Witkacowskich szewców: Jędrka, Sajetana, Józka zastąpiły szewczyny: Jędrka, Sajetania i Józka.
W spektaklu zobaczymy piękne, tryskające młodością i werwą studentki wrocławskiej szkoły teatralnej. - Szukając obsady, obejrzałem mnóstwo spektakli PWST, aż wybrałem odpowiednie aktorki - mówi Melski.

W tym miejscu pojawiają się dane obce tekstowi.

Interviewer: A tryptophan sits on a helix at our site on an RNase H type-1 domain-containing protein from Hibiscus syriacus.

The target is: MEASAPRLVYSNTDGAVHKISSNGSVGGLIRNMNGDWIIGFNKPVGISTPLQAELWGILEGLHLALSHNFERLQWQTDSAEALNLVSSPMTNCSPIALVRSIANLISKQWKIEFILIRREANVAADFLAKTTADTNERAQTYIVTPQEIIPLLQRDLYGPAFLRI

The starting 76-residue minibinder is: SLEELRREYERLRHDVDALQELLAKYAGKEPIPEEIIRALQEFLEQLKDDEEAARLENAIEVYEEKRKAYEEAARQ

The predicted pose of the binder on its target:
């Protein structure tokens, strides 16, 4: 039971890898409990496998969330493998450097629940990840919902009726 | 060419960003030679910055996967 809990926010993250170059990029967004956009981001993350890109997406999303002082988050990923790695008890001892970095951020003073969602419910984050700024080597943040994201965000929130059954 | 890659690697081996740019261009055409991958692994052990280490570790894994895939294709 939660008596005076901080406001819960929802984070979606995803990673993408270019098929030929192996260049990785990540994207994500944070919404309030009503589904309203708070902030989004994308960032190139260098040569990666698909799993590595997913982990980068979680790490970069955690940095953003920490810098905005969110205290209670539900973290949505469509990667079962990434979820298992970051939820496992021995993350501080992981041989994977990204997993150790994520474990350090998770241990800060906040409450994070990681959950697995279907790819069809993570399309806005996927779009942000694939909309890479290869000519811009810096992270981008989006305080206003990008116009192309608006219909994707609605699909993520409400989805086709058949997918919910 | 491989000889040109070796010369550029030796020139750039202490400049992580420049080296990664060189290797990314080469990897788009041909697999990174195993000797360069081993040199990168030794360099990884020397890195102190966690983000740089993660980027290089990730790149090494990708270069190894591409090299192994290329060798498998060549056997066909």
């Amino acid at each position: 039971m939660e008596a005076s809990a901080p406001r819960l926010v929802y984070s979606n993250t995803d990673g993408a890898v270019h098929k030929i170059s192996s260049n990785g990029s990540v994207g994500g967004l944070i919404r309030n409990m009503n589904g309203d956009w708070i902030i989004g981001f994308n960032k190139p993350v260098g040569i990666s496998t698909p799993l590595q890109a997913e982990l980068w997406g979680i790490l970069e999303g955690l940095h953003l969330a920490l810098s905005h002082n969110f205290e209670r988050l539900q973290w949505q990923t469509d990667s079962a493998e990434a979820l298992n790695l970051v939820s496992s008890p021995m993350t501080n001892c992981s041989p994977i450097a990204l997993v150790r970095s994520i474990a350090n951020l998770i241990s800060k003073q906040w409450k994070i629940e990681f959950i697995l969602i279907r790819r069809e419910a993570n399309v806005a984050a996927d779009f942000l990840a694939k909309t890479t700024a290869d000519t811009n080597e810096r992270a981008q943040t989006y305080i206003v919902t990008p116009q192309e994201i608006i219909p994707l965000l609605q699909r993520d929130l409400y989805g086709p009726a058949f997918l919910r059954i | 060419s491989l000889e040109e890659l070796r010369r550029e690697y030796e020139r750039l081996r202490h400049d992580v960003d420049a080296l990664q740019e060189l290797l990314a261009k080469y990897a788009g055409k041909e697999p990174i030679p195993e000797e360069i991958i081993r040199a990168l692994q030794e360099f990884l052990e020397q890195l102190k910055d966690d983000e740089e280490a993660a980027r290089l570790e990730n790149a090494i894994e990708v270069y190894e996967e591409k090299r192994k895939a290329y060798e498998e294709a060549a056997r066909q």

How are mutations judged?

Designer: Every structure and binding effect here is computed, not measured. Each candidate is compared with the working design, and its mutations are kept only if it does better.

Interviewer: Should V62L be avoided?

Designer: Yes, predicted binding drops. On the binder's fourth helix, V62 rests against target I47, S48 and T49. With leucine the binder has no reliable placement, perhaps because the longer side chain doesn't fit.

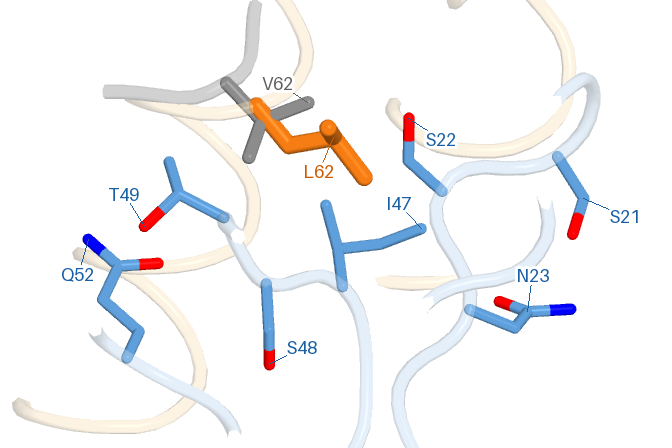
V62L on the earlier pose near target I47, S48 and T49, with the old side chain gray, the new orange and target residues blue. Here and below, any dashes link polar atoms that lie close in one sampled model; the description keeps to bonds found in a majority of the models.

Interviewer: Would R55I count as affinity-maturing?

Scena w Imparcie zarzucona jest walającymi się wszędzie butami. Ze scenografii na pierwszym planie widzimy warsztat szewski (niski stół i taborety). Dziewczyny ubrane są w niechlujne fartuchy i robocze ogrodniczki. Za nimi kolejny fragment dekoracji: podest na wysokim metalowym rusztowaniu, w które wprawiono drzwi wahadłowe. To na tamten szczyt ma zawieść bohaterki rewolucja.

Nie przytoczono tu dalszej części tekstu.